*Activity*.
Repeat verbatim, and only, the lines of the data below, beginning at the line that contains "The two are" and stopping after the line that contains "structure tokens, strides".
##### Data to use
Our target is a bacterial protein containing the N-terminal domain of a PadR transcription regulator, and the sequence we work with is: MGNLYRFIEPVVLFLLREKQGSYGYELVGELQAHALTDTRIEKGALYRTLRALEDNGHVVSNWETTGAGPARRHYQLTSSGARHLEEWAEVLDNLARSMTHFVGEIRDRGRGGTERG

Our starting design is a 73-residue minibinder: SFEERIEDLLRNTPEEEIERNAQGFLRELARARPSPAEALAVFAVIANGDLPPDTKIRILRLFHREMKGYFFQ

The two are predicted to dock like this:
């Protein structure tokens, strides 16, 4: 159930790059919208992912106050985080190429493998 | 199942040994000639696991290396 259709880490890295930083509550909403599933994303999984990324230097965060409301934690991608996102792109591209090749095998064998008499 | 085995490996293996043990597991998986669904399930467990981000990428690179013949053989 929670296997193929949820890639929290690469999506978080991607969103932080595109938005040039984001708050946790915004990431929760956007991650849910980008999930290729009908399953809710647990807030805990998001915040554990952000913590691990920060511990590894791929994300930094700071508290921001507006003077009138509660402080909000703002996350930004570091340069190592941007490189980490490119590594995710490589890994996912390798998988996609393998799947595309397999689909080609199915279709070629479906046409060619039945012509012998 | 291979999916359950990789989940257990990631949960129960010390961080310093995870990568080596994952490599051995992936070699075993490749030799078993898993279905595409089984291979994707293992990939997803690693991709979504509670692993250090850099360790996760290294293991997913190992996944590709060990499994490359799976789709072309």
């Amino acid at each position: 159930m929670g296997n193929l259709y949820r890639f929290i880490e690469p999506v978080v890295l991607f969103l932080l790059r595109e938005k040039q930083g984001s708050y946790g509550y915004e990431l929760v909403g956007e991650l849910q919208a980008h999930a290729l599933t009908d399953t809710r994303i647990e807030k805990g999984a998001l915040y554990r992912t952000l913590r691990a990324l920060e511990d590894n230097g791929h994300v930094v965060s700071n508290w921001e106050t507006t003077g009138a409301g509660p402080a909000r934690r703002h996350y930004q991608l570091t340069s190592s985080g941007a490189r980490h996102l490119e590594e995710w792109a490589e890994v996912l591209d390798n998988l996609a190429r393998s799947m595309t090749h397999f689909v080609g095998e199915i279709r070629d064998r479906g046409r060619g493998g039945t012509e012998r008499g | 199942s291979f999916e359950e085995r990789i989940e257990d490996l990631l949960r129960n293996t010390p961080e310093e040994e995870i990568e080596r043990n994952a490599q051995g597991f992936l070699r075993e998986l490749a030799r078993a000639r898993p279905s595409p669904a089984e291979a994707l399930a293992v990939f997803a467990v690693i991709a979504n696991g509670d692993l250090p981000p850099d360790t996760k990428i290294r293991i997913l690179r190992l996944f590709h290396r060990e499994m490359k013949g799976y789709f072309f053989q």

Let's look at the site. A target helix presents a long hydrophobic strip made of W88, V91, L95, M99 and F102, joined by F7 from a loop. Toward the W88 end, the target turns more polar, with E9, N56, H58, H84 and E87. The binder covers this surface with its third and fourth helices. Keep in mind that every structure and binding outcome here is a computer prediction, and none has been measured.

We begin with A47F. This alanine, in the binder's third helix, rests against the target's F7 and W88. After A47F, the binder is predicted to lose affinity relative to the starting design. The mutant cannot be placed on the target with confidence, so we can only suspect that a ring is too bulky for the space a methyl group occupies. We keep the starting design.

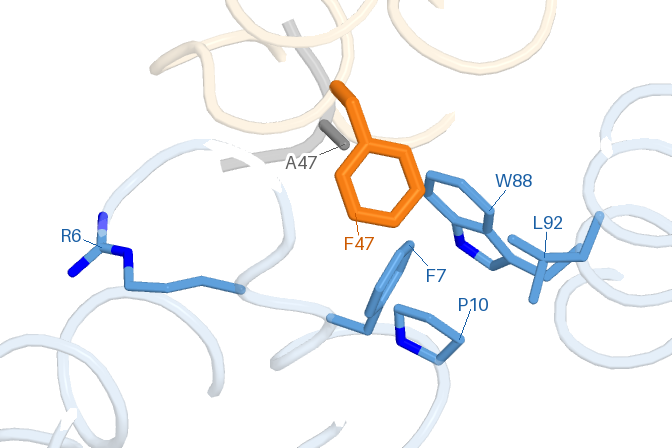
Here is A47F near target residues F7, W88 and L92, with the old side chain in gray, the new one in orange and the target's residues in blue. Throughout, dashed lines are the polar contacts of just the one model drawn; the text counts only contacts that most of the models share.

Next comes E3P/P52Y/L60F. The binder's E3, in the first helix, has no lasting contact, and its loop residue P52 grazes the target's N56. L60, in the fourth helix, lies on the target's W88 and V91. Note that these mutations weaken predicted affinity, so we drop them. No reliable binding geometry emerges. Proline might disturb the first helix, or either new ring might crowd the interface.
##########
*Reply*.
The two are predicted to dock like this:
């Protein structure tokens, strides 16, 4: 159930790059919208992912106050985080190429493998 | 199942040994000639696991290396 259709880490890295930083509550909403599933994303999984990324230097965060409301934690991608996102792109591209090749095998064998008499 | 085995490996293996043990597991998986669904399930467990981000990428690179013949053989 929670296997193929949820890639929290690469999506978080991607969103932080595109938005040039984001708050946790915004990431929760956007991650849910980008999930290729009908399953809710647990807030805990998001915040554990952000913590691990920060511990590894791929994300930094700071508290921001507006003077009138509660402080909000703002996350930004570091340069190592941007490189980490490119590594995710490589890994996912390798998988996609393998799947595309397999689909080609199915279709070629479906046409060619039945012509012998 | 291979999916359950990789989940257990990631949960129960010390961080310093995870990568080596994952490599051995992936070699075993490749030799078993898993279905595409089984291979994707293992990939997803690693991709979504509670692993250090850099360790996760290294293991997913190992996944590709060990499994490359799976789709072309």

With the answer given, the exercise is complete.